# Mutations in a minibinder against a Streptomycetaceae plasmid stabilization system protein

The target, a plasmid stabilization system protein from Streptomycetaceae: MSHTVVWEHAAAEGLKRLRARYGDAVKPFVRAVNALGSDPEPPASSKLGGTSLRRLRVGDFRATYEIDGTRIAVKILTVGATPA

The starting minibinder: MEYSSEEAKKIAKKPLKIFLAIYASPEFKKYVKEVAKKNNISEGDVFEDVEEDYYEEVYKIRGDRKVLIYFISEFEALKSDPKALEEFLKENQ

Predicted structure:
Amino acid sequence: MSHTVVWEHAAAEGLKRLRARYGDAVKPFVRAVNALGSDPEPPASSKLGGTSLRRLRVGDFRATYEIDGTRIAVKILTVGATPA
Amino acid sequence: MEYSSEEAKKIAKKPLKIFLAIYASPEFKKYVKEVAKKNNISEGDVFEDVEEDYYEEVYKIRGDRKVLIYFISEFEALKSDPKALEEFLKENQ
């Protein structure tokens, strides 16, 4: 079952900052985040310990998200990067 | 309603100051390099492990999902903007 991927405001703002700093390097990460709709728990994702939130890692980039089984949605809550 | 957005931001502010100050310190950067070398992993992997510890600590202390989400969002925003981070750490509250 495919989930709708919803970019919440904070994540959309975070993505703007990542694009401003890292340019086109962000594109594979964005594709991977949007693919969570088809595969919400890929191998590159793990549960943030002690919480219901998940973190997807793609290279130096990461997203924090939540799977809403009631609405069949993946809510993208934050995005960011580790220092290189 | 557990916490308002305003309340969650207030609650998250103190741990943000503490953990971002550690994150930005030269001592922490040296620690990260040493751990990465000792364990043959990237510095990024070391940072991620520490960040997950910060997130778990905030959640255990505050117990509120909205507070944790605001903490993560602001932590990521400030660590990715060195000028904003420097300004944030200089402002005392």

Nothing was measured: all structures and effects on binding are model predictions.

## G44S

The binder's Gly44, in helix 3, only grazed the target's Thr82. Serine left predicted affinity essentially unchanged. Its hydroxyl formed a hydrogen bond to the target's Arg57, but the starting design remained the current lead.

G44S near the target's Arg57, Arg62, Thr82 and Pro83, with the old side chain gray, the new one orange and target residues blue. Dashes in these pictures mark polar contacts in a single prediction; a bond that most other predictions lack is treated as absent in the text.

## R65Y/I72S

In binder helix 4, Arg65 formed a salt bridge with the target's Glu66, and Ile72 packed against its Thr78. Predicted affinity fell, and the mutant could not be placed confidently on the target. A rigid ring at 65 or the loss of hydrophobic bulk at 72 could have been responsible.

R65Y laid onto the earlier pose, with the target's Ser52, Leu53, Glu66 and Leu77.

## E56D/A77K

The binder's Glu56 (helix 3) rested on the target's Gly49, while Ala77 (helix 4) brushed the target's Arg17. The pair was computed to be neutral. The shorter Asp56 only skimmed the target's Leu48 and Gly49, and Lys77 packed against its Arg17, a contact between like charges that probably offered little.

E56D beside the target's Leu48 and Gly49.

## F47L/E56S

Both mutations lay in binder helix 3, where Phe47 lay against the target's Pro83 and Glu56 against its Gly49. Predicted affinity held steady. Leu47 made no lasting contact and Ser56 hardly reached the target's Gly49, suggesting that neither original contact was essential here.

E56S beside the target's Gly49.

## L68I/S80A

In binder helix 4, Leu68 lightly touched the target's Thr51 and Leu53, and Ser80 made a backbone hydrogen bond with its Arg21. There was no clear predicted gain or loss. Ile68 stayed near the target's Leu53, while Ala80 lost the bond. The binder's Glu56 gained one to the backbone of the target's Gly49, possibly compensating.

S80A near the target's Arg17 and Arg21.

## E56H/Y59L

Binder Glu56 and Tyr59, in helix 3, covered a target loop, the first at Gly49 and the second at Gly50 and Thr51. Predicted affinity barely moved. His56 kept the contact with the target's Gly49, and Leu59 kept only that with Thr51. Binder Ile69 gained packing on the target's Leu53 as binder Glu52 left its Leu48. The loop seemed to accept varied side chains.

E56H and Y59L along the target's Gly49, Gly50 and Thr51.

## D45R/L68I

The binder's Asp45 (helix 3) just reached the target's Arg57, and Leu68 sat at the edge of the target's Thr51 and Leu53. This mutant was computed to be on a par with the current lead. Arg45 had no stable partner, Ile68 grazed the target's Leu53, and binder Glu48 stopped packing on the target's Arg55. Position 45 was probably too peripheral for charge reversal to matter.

###

▶ **What you will do**: Using the data above, print exactly the lines from the line that contains "In binder helix 4, Arg65" through the line that contains "## D45R/L68I", with both included.

▶ **Answer to the exercise**:
In binder helix 4, Arg65 formed a salt bridge with the target's Glu66, and Ile72 packed against its Thr78. Predicted affinity fell, and the mutant could not be placed confidently on the target. A rigid ring at 65 or the loss of hydrophobic bulk at 72 could have been responsible.

R65Y laid onto the earlier pose, with the target's Ser52, Leu53, Glu66 and Leu77.

## E56D/A77K

The binder's Glu56 (helix 3) rested on the target's Gly49, while Ala77 (helix 4) brushed the target's Arg17. The pair was computed to be neutral. The shorter Asp56 only skimmed the target's Leu48 and Gly49, and Lys77 packed against its Arg17, a contact between like charges that probably offered little.

E56D beside the target's Leu48 and Gly49.

## F47L/E56S

Both mutations lay in binder helix 3, where Phe47 lay against the target's Pro83 and Glu56 against its Gly49. Predicted affinity held steady. Leu47 made no lasting contact and Ser56 hardly reached the target's Gly49, suggesting that neither original contact was essential here.

E56S beside the target's Gly49.

## L68I/S80A

In binder helix 4, Leu68 lightly touched the target's Thr51 and Leu53, and Ser80 made a backbone hydrogen bond with its Arg21. There was no clear predicted gain or loss. Ile68 stayed near the target's Leu53, while Ala80 lost the bond. The binder's Glu56 gained one to the backbone of the target's Gly49, possibly compensating.

S80A near the target's Arg17 and Arg21.

## E56H/Y59L

Binder Glu56 and Tyr59, in helix 3, covered a target loop, the first at Gly49 and the second at Gly50 and Thr51. Predicted affinity barely moved. His56 kept the contact with the target's Gly49, and Leu59 kept only that with Thr51. Binder Ile69 gained packing on the target's Leu53 as binder Glu52 left its Leu48. The loop seemed to accept varied side chains.

E56H and Y59L along the target's Gly49, Gly50 and Thr51.

## D45R/L68I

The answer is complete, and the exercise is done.